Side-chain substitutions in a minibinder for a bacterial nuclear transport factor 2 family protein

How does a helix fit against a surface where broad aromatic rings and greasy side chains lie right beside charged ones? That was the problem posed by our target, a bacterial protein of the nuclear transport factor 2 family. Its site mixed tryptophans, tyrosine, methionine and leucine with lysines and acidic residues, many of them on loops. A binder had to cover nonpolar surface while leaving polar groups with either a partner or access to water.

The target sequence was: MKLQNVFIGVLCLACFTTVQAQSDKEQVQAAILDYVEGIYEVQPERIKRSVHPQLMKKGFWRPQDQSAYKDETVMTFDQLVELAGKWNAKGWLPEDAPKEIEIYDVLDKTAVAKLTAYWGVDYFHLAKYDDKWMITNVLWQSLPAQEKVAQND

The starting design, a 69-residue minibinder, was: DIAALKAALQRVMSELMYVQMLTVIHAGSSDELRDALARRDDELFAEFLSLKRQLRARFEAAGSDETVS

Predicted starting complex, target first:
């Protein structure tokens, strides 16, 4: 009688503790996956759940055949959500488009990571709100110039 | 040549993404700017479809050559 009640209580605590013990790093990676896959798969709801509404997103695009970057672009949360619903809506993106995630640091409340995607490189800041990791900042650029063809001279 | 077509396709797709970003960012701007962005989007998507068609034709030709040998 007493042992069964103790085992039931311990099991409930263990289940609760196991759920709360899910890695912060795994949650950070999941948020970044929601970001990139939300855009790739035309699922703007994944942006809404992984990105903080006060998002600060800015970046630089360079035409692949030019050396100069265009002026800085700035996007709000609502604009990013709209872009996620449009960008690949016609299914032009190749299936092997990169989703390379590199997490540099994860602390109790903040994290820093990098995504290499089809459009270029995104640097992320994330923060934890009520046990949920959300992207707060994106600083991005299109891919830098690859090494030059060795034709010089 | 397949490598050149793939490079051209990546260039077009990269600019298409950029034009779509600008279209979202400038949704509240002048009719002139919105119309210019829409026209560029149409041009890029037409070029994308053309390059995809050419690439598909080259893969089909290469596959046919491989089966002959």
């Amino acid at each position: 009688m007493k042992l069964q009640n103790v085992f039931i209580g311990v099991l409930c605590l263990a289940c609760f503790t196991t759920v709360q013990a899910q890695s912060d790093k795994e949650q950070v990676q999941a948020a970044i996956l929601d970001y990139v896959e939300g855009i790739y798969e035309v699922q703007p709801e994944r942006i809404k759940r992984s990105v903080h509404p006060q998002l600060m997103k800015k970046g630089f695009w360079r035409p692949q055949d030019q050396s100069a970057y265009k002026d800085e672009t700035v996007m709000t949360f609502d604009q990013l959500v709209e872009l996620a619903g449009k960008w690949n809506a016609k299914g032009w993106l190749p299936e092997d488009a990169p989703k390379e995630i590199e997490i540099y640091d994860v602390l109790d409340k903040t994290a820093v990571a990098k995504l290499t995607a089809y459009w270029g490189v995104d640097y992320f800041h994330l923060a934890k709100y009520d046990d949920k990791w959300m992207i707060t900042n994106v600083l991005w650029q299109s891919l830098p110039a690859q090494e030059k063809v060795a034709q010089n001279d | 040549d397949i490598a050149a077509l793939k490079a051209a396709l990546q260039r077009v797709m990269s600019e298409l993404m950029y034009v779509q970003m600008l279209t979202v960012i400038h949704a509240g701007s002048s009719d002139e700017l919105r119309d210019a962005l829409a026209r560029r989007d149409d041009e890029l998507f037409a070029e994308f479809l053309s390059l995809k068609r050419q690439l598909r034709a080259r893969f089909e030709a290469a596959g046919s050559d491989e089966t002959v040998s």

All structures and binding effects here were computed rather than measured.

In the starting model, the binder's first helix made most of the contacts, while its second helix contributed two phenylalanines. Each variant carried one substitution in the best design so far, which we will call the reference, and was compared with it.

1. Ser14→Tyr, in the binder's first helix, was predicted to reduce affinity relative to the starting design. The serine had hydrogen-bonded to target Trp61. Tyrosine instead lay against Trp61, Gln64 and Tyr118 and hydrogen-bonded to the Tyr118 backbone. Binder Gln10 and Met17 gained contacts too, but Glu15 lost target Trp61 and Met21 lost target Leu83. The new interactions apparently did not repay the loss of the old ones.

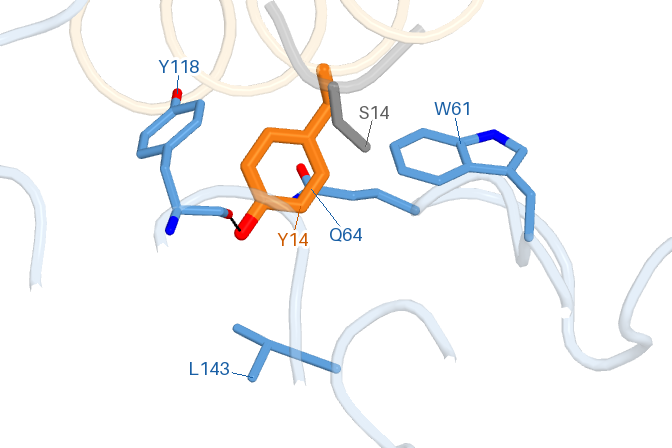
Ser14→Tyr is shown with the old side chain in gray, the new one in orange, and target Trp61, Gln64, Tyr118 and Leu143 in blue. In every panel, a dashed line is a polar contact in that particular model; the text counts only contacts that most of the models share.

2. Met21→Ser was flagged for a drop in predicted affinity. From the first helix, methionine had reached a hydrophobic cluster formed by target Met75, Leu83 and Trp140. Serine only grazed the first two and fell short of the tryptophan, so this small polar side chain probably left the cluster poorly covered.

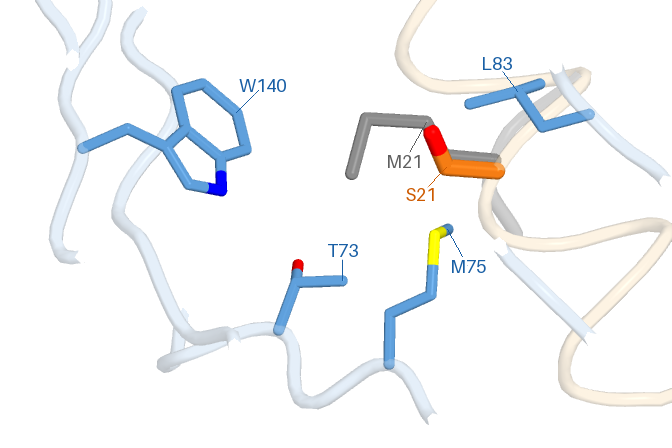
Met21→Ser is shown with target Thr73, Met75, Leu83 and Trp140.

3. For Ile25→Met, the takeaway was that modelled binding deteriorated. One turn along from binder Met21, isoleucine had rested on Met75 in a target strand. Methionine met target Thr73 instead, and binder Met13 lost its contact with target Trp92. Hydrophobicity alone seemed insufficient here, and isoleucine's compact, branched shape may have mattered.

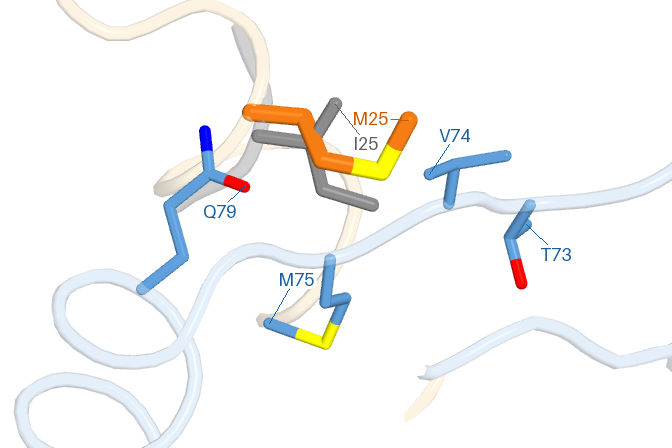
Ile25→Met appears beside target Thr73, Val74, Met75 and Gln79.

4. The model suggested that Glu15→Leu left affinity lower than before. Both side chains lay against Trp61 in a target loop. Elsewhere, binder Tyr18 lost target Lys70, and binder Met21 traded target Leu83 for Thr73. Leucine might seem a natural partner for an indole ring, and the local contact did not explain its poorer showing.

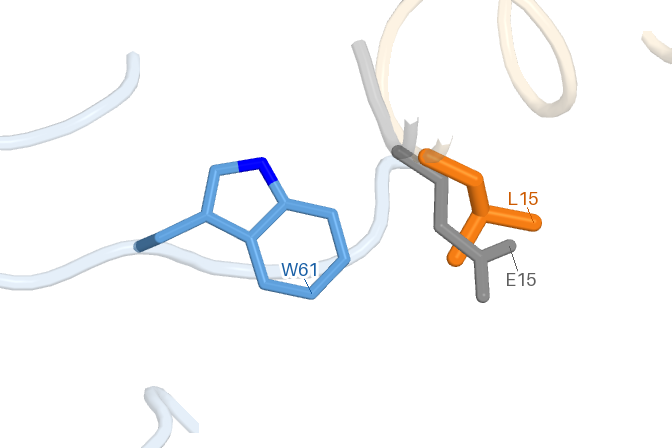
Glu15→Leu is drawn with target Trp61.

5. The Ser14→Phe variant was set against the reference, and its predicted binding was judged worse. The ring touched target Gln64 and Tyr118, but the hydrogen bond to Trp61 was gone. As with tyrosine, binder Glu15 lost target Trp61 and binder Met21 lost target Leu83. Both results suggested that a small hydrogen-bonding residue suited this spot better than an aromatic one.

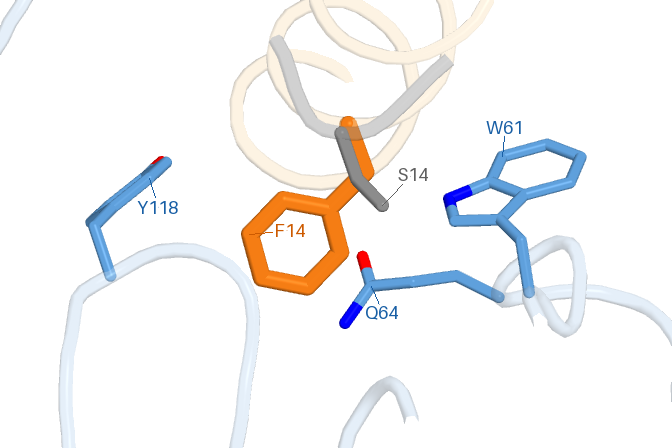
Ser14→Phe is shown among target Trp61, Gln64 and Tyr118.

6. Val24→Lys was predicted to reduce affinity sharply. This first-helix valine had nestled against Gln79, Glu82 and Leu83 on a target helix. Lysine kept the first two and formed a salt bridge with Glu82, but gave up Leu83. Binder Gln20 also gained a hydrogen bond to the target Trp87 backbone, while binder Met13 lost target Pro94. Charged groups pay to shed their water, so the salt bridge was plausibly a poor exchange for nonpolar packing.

************

▸ DIRECTIONS
Out of the records above, set down only the lines from the one that contains "2. Met21→Ser was" through the one that contains "Glu15→Leu is drawn with target Trp61.", unchanged and without the pictures.

▸ RESPONSE
2. Met21→Ser was flagged for a drop in predicted affinity. From the first helix, methionine had reached a hydrophobic cluster formed by target Met75, Leu83 and Trp140. Serine only grazed the first two and fell short of the tryptophan, so this small polar side chain probably left the cluster poorly covered.

Met21→Ser is shown with target Thr73, Met75, Leu83 and Trp140.

3. For Ile25→Met, the takeaway was that modelled binding deteriorated. One turn along from binder Met21, isoleucine had rested on Met75 in a target strand. Methionine met target Thr73 instead, and binder Met13 lost its contact with target Trp92. Hydrophobicity alone seemed insufficient here, and isoleucine's compact, branched shape may have mattered.

Ile25→Met appears beside target Thr73, Val74, Met75 and Gln79.

4. The model suggested that Glu15→Leu left affinity lower than before. Both side chains lay against Trp61 in a target loop. Elsewhere, binder Tyr18 lost target Lys70, and binder Met21 traded target Leu83 for Thr73. Leucine might seem a natural partner for an indole ring, and the local contact did not explain its poorer showing.

Glu15→Leu is drawn with target Trp61.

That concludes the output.